## TASK GOAL
When you reach the line containing "The starting design was" in the records below, start copying exactly, and stop once you have copied the line containing "16, 4: 419910990847662990763009675990709001".

## SOURCE MATERIAL

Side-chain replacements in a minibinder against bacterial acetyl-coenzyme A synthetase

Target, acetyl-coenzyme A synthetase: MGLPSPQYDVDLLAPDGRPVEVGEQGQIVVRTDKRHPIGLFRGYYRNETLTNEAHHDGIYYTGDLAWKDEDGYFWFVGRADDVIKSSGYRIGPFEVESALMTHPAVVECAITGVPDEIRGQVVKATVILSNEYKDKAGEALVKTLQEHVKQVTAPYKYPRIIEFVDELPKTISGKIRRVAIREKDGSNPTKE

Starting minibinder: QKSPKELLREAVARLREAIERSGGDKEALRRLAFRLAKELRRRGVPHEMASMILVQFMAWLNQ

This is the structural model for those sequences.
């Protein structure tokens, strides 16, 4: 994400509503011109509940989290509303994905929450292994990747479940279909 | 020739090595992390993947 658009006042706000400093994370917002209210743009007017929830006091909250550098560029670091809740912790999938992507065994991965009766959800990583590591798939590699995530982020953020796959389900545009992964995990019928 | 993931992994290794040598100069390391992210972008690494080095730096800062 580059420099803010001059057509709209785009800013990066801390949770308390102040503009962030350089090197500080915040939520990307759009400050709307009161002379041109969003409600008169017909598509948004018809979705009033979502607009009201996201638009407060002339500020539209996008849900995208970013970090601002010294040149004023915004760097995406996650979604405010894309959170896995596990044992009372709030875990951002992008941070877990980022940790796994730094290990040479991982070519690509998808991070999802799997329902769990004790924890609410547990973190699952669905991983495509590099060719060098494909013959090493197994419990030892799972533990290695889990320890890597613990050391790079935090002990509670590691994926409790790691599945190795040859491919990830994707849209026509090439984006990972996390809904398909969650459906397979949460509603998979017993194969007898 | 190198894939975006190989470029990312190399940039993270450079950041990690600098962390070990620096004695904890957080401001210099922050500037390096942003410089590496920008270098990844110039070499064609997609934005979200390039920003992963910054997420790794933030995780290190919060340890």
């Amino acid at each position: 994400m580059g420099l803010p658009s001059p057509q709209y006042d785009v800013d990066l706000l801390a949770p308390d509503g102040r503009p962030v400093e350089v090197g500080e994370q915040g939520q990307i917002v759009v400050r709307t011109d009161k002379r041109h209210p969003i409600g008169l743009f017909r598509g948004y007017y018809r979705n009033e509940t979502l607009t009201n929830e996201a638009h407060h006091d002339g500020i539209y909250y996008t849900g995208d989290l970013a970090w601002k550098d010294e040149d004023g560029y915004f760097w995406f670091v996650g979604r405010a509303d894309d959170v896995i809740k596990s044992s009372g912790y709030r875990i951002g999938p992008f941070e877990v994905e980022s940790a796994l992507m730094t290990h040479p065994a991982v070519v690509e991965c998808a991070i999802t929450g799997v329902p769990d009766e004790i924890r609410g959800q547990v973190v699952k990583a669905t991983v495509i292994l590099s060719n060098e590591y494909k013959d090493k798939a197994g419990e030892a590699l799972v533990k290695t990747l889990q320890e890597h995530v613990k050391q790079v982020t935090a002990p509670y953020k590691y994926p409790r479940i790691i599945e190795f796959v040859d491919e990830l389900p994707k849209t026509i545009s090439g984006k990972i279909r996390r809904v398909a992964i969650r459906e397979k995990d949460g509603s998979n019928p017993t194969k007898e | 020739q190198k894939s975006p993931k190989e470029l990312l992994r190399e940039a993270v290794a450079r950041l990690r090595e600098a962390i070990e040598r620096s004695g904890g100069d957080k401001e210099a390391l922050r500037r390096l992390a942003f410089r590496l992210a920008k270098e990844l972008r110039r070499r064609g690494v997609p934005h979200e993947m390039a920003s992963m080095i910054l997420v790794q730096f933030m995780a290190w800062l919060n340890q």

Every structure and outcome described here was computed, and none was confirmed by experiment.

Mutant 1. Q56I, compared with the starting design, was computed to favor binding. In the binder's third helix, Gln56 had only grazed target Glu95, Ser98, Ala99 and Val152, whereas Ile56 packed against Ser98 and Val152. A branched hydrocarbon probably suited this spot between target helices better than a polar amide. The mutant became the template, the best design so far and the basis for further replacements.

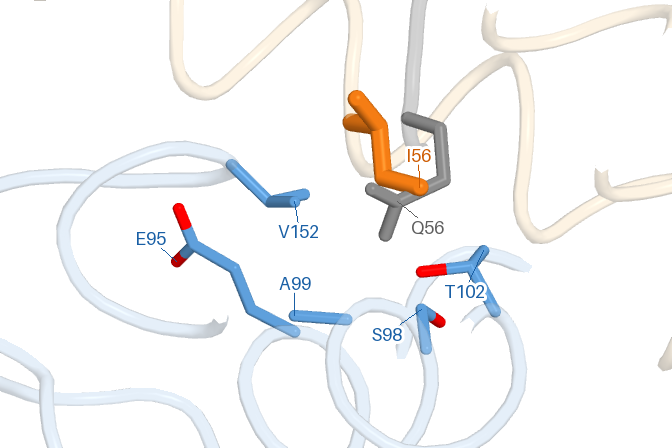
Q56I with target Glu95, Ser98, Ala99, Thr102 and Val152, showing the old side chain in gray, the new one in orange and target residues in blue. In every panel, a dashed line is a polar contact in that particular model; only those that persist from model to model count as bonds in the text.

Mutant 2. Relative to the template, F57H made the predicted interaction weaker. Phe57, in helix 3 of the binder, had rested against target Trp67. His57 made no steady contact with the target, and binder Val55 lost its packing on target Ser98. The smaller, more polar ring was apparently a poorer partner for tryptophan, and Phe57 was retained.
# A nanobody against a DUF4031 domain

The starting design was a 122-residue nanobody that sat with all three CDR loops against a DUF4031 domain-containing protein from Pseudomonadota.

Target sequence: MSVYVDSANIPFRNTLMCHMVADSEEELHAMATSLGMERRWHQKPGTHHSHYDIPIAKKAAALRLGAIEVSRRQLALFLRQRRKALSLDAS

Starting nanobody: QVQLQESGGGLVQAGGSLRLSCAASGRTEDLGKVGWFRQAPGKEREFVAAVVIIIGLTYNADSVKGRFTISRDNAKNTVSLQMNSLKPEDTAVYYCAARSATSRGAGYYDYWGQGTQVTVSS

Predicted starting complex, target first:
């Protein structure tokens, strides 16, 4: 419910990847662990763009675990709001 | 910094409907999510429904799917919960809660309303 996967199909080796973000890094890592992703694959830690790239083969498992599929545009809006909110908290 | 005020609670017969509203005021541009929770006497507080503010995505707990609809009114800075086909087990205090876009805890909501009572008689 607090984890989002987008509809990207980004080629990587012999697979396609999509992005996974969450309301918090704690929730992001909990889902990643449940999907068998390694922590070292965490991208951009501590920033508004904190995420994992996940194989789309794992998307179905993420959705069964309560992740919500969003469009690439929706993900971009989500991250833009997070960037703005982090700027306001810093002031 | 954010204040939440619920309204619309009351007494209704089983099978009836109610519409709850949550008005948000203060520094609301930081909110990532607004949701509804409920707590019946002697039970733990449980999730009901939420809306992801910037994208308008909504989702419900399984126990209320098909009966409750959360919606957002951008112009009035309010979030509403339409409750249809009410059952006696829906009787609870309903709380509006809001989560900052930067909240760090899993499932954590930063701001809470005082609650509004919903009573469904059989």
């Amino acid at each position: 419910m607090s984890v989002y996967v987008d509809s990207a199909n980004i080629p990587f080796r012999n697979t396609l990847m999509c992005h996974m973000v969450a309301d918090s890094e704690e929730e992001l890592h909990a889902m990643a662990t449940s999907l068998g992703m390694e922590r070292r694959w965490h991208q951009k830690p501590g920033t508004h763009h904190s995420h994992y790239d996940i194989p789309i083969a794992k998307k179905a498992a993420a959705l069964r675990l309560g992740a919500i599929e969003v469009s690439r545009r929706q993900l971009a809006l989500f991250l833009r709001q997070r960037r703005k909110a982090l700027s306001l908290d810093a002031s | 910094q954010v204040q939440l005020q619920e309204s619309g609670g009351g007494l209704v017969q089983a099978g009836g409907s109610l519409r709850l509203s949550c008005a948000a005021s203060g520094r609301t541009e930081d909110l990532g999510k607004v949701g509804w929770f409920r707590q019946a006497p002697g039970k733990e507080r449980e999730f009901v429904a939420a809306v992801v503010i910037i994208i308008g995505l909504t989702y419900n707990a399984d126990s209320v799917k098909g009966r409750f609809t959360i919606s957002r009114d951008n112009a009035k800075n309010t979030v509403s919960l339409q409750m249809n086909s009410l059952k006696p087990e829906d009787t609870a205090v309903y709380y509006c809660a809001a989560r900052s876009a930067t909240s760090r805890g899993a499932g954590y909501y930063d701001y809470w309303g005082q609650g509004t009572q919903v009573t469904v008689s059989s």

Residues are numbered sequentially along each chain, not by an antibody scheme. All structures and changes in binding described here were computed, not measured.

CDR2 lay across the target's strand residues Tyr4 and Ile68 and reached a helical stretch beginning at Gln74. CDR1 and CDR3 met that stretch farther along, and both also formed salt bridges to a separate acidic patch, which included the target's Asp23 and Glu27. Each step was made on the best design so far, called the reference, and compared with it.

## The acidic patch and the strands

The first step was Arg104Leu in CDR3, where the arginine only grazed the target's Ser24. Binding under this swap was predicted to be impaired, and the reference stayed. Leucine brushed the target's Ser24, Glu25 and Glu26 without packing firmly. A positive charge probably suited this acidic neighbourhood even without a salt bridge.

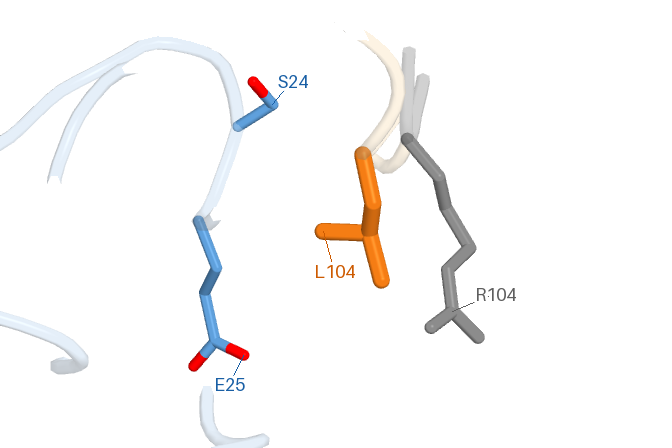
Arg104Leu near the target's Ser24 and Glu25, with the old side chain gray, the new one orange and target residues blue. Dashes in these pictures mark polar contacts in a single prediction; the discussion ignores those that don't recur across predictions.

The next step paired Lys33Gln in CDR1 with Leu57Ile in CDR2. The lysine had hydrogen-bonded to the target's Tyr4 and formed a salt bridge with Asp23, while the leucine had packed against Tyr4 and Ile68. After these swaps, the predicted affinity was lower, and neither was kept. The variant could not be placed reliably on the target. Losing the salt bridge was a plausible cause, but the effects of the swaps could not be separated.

## ANSWER FOR THE TASK
The starting design was a 122-residue nanobody that sat with all three CDR loops against a DUF4031 domain-containing protein from Pseudomonadota.

Target sequence: MSVYVDSANIPFRNTLMCHMVADSEEELHAMATSLGMERRWHQKPGTHHSHYDIPIAKKAAALRLGAIEVSRRQLALFLRQRRKALSLDAS

Starting nanobody: QVQLQESGGGLVQAGGSLRLSCAASGRTEDLGKVGWFRQAPGKEREFVAAVVIIIGLTYNADSVKGRFTISRDNAKNTVSLQMNSLKPEDTAVYYCAARSATSRGAGYYDYWGQGTQVTVSS

Predicted starting complex, target first:
């Protein structure tokens, strides 16, 4: 419910990847662990763009675990709001 | 910094409907999510429904799917919960809660309303 996967199909080796973000890094890592992703694959830690790239083969498992599929545009809006909110908290 | 005020609670017969509203005021541009929770006497507080503010995505707990609809009114800075086909087990205090876009805890909501009572008689 607090984890989002987008509809990207980004080629990587012999697979396609999509992005996974969450309301918090704690929730992001909990889902990643449940999907068998390694922590070292965490991208951009501590920033508004904190995420994992996940194989789309794992998307179905993420959705069964309560992740919500969003469009690439929706993900971009989500991250833009997070960037703005982090700027306001810093002031 | 954010204040939440619920309204619309009351007494209704089983099978009836109610519409709850949550008005948000203060520094609301930081909110990532607004949701509804409920707590019946002697039970733990449980999730009901939420809306992801910037994208308008909504989702419900399984126990209320098909009966409750959360919606957002951008112009009035309010979030509403339409409750249809009410059952006696829906009787609870309903709380509006809001989560900052930067909240760090899993499932954590930063701001809470005082609650509004919903009573469904059989």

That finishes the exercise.